Only the stretch below from the line holding "All structures and" through the line holding "Ser54Gly with target" should be restated, word for word and with both ends included; pictures stay out.

--- MATERIAL FOR THIS EXERCISE ---

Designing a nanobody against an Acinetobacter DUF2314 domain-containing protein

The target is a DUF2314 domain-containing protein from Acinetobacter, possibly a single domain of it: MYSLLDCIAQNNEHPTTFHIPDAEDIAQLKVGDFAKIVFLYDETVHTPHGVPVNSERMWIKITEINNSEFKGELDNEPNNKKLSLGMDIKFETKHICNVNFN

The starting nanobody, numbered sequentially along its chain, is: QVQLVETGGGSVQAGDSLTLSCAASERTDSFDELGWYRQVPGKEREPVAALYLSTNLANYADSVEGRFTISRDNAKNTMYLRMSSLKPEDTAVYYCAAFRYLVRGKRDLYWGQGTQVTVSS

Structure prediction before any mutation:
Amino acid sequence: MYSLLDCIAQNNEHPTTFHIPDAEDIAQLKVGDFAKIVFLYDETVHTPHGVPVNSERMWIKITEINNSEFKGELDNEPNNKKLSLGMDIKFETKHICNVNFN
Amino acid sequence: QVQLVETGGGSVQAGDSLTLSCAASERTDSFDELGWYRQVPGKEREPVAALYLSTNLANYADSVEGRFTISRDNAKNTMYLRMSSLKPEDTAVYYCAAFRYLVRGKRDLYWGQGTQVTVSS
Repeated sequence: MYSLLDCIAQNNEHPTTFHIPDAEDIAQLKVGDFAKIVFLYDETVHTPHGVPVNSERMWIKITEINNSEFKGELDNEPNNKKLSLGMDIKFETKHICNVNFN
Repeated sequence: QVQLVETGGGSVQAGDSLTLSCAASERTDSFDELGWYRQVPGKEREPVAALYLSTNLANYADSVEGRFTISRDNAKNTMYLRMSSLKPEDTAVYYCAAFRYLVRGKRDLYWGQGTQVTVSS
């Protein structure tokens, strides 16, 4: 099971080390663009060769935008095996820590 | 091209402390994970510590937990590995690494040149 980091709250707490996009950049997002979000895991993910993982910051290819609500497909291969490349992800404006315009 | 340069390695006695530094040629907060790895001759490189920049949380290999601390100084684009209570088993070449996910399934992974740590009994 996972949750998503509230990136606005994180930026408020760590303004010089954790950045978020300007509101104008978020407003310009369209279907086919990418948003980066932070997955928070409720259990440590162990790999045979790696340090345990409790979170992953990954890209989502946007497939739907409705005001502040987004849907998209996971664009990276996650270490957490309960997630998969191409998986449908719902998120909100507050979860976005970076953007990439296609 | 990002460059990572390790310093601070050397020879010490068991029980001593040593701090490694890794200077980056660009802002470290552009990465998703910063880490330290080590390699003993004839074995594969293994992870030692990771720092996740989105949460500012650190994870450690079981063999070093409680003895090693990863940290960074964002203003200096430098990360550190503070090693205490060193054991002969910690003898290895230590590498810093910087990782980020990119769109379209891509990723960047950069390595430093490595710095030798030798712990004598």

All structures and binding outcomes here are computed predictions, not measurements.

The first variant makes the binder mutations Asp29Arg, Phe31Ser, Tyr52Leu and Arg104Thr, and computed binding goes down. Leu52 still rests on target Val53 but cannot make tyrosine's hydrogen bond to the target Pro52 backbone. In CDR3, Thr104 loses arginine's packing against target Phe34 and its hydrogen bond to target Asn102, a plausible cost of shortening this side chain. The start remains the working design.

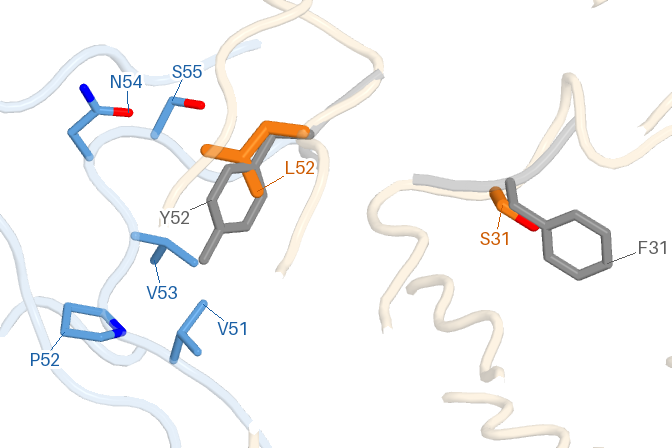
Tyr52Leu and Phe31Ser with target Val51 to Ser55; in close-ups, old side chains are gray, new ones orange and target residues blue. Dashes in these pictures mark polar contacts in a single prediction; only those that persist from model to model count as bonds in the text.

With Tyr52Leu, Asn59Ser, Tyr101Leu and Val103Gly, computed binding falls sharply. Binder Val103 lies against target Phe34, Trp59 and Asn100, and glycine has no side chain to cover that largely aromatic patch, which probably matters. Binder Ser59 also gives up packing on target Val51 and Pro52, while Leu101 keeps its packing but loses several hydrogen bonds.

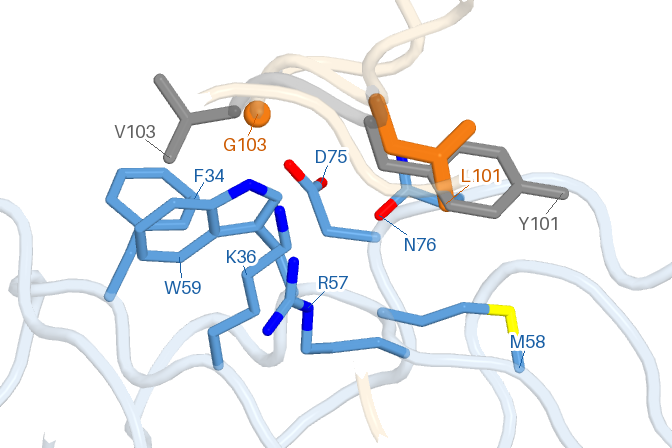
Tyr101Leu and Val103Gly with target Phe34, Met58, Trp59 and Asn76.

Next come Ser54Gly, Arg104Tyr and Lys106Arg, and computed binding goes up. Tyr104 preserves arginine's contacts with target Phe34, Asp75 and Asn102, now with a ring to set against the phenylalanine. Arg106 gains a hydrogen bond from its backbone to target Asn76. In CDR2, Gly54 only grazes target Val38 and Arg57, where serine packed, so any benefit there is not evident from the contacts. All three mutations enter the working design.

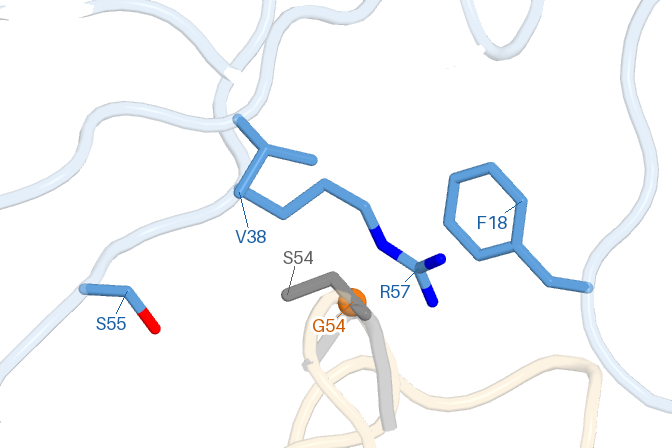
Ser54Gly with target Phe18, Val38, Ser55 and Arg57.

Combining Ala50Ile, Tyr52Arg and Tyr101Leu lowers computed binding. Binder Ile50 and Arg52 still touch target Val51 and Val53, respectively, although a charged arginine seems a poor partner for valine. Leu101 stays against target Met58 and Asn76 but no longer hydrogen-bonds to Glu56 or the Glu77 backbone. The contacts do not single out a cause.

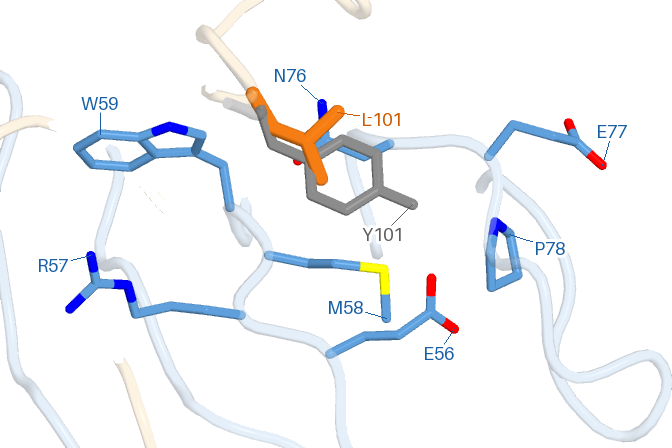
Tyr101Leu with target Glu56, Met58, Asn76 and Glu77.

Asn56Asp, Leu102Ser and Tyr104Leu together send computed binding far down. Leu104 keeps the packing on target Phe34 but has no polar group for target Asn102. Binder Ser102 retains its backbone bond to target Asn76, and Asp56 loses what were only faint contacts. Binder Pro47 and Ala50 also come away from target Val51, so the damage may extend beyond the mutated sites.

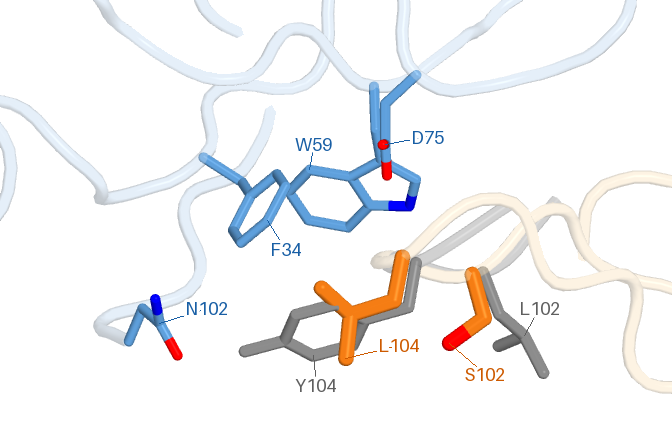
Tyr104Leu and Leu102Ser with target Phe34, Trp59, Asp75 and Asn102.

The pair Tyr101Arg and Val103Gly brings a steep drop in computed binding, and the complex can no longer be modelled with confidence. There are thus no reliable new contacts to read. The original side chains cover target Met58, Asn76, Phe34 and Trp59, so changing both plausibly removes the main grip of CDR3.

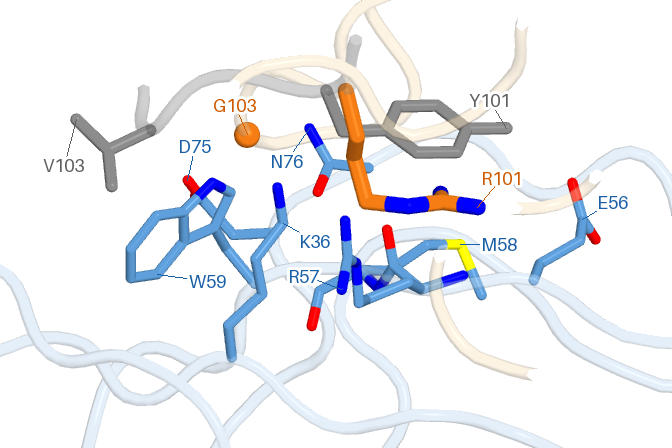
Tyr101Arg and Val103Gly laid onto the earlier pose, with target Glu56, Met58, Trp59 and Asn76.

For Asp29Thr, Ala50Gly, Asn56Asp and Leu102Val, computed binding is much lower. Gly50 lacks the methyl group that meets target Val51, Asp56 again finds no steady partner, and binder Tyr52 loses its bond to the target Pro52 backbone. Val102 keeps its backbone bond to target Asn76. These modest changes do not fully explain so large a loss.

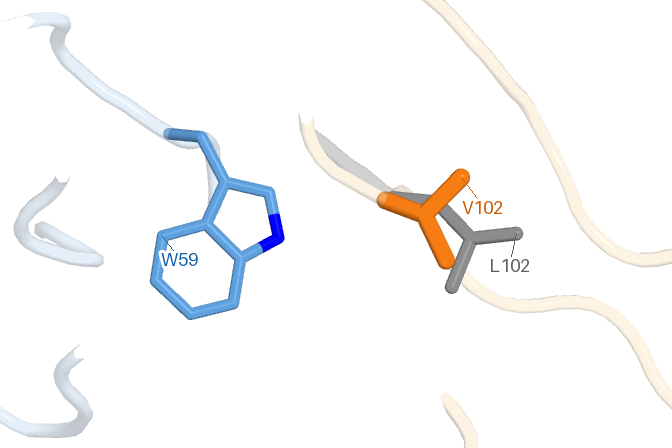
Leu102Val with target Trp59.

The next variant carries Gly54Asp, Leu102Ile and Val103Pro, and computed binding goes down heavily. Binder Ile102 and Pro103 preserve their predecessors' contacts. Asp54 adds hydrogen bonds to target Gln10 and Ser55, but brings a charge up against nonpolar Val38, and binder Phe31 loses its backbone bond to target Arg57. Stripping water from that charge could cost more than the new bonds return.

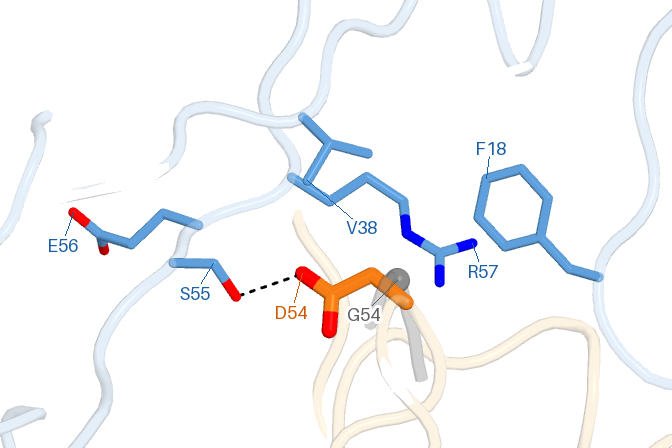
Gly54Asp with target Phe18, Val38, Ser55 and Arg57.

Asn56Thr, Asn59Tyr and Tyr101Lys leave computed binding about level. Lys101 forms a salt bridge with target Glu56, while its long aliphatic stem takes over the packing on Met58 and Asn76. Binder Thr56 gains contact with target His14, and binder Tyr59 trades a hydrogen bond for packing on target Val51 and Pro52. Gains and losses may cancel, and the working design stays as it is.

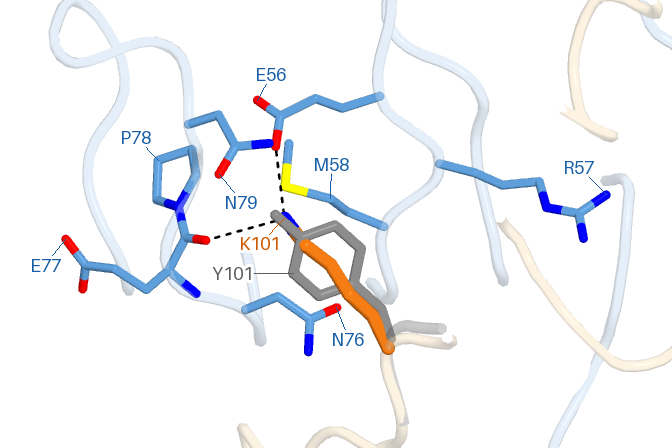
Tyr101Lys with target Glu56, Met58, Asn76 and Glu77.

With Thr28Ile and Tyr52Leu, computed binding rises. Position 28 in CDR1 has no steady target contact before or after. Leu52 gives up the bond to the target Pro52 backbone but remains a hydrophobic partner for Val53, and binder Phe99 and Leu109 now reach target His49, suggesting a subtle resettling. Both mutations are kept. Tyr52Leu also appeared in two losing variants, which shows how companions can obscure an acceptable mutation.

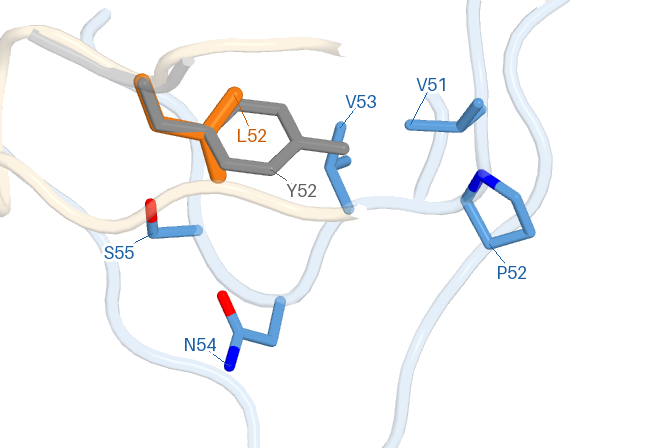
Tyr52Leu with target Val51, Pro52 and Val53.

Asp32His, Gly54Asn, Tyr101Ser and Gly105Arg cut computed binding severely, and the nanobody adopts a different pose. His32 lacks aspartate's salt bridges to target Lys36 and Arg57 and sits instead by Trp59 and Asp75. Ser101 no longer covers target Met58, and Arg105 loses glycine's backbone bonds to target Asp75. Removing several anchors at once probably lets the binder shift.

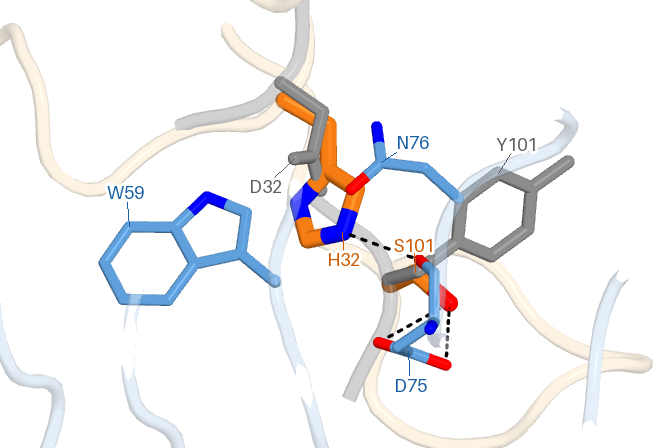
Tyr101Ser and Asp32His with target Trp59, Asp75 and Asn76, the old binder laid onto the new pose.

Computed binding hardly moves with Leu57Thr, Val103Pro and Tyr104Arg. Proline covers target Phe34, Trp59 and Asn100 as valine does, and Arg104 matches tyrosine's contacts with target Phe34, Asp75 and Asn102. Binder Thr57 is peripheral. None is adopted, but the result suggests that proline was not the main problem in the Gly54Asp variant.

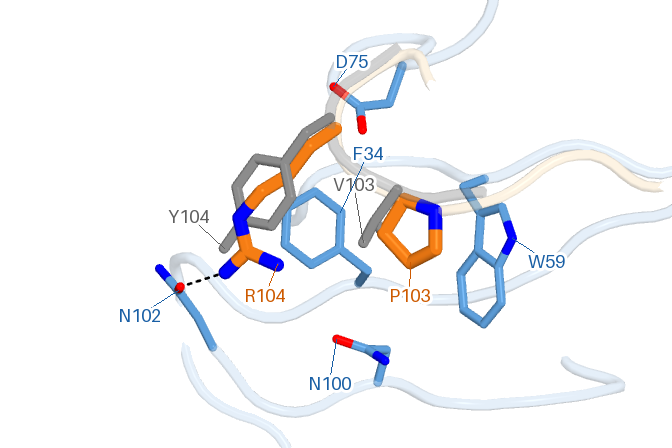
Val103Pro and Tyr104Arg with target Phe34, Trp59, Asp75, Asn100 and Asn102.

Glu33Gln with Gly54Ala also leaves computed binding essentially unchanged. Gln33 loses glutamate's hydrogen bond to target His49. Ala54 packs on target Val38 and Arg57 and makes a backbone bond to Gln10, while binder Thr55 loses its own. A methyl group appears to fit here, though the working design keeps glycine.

---

_PROBLEM SOLUTION:_
All structures and binding outcomes here are computed predictions, not measurements.

The first variant makes the binder mutations Asp29Arg, Phe31Ser, Tyr52Leu and Arg104Thr, and computed binding goes down. Leu52 still rests on target Val53 but cannot make tyrosine's hydrogen bond to the target Pro52 backbone. In CDR3, Thr104 loses arginine's packing against target Phe34 and its hydrogen bond to target Asn102, a plausible cost of shortening this side chain. The start remains the working design.

Tyr52Leu and Phe31Ser with target Val51 to Ser55; in close-ups, old side chains are gray, new ones orange and target residues blue. Dashes in these pictures mark polar contacts in a single prediction; only those that persist from model to model count as bonds in the text.

With Tyr52Leu, Asn59Ser, Tyr101Leu and Val103Gly, computed binding falls sharply. Binder Val103 lies against target Phe34, Trp59 and Asn100, and glycine has no side chain to cover that largely aromatic patch, which probably matters. Binder Ser59 also gives up packing on target Val51 and Pro52, while Leu101 keeps its packing but loses several hydrogen bonds.

Tyr101Leu and Val103Gly with target Phe34, Met58, Trp59 and Asn76.

Next come Ser54Gly, Arg104Tyr and Lys106Arg, and computed binding goes up. Tyr104 preserves arginine's contacts with target Phe34, Asp75 and Asn102, now with a ring to set against the phenylalanine. Arg106 gains a hydrogen bond from its backbone to target Asn76. In CDR2, Gly54 only grazes target Val38 and Arg57, where serine packed, so any benefit there is not evident from the contacts. All three mutations enter the working design.

Ser54Gly with target Phe18, Val38, Ser55 and Arg57.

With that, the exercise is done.